SINC, a classifier based on both DNN and data augmentation, achieves scale-invariance and has higher classification accuracy than other methods that we consider. The scale-invariance is, of course, attributed to the data augmentation. To study whether the improvement of the classification accuracy is due to the superior classification power of DNN or the data augmentation or both, we compared the performance of SINC with the corresponding DNN, the DNN with the same structure and trained with the same set of hyperparameters, without data augmentation. Their CV errors are given in Supplementary Figure S4. While the differences in CV errors of the two methods are small on most datasets, SINC achieves significantly lower CV errors on three datasets: LUAD (0.10 versus 0.14, a 25% decrease), PCPG (0.058 versus 0.064, a 9% decrease) and Buettner (0.069 versus 0.076, a 9% decrease). Note that all these three datasets have relatively small sample sizes (<300). This means that while the use of DNN is the main reason why SINC outperforms other classification methods, data augmentation further elevates the classification accuracy for data with smaller sample sizes.

We also studied the effect of the sample size on the performance of SINC by downsampling real datasets and then applying SINC. As expected, the CV error of SINC increases as the sample size decreases, although there does not seem to be a common minimum sample size for decent accuracy on different datasets (see Supplementary Material for details).
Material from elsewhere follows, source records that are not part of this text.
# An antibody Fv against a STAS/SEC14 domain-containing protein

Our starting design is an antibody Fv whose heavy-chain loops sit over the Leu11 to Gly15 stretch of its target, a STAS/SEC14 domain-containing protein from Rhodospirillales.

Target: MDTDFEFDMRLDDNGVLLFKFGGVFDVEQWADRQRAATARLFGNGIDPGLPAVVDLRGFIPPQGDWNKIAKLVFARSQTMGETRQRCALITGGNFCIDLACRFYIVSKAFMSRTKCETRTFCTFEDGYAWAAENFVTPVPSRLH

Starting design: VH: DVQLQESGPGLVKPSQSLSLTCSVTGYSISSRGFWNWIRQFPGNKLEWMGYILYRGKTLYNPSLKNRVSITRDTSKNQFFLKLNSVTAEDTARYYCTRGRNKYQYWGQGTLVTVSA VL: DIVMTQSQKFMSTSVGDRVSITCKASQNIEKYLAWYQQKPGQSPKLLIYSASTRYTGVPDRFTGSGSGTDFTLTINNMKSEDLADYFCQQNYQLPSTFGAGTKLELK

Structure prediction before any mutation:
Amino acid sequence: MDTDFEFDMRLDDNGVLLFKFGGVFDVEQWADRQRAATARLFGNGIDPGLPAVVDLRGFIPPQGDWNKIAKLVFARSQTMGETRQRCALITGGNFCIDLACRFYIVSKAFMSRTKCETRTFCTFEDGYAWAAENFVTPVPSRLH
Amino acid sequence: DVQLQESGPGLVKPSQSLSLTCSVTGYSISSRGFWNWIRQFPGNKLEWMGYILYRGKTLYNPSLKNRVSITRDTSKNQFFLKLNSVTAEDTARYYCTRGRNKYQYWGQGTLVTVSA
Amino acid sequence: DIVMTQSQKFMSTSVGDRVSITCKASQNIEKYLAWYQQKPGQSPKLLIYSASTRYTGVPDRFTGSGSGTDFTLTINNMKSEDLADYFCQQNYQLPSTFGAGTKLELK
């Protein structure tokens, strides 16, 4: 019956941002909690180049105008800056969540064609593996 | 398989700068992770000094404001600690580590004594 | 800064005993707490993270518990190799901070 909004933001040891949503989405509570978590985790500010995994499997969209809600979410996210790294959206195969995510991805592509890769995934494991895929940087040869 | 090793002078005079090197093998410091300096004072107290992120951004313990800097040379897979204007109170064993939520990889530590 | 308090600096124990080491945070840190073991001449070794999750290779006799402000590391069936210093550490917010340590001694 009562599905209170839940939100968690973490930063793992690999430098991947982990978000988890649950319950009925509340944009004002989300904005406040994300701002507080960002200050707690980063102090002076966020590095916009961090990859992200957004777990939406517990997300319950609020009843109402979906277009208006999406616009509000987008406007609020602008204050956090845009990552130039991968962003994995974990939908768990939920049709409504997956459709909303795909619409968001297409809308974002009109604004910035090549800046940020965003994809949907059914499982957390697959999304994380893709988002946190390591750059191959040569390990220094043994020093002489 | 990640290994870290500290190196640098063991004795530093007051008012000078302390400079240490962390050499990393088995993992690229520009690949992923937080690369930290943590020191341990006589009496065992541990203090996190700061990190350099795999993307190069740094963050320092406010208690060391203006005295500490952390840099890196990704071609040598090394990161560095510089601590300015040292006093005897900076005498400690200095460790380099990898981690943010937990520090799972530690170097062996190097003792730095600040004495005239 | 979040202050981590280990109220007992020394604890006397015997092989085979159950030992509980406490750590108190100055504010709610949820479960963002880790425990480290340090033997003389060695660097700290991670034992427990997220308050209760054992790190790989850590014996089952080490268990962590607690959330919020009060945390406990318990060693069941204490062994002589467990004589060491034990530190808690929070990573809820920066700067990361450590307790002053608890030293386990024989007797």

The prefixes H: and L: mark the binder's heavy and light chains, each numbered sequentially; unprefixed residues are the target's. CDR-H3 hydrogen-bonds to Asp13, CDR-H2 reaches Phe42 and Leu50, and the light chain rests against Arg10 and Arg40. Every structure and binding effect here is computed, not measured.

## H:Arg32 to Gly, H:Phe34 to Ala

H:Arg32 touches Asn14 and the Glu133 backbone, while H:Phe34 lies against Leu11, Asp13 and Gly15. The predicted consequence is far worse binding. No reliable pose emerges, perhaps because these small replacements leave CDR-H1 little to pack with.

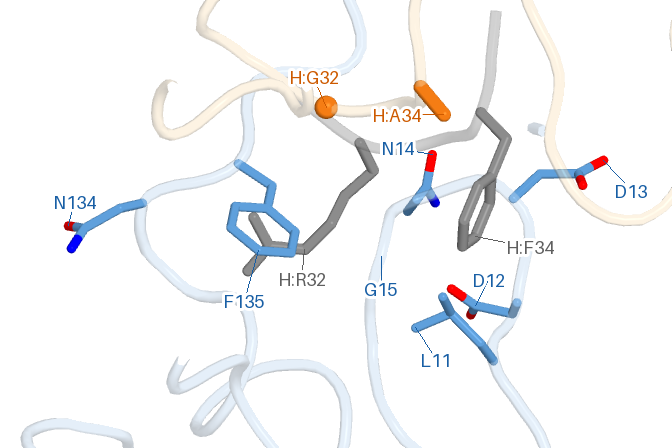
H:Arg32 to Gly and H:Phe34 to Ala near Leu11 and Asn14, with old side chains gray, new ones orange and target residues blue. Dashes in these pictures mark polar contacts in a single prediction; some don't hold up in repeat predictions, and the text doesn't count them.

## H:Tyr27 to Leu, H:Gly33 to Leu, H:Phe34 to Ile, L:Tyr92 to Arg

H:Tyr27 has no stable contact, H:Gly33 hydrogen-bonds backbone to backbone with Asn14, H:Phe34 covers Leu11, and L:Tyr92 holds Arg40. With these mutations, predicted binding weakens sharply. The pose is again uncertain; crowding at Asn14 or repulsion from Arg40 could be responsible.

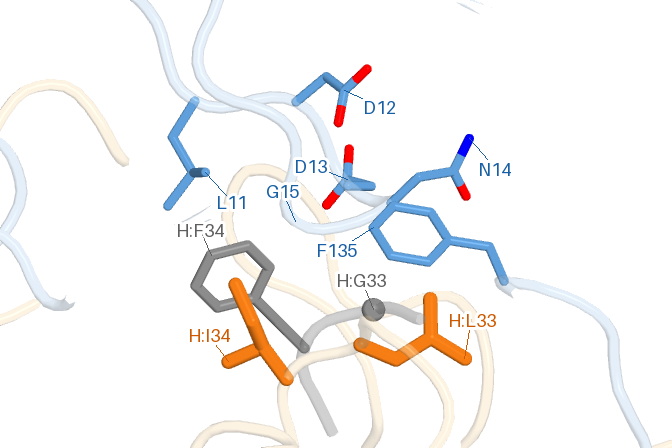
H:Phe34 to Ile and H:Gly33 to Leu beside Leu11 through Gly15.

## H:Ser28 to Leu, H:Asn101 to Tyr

All our comparisons so far are based on the CV error, which is the de facto standard for comparing different methods on single datasets. We also conducted a case study in which two (separate) datasets were used, one for training and one for testing. To obtain such a pair of datasets, we revisited Baron1 and Baron2, which are scRNA-seq datasets with cells from two different human donors but have overlapped cell types. The nine cell types in Baron1 data include all the five cell types in Baron2 data, as well as four other cell types. We removed these four cell types and called the remaining data Baron1c. By doing that, Baron1c and Baron2 have the same five cell types. Then we used Baron1c for training and Baron2 for testing. Supplementary Figure S5 shows the test errors (test misclassification rates) and concordance rates of SINC and the six non-SI classifiers. The test error for SINC (0.0124) shows no inflation compared with its CV error (0.0139) on Baron2 data, which is not the case for most other classifiers. More importantly, on the test data, SINC still achieves scale-invariance while other methods do not, and SINC still has the highest classification accuracy.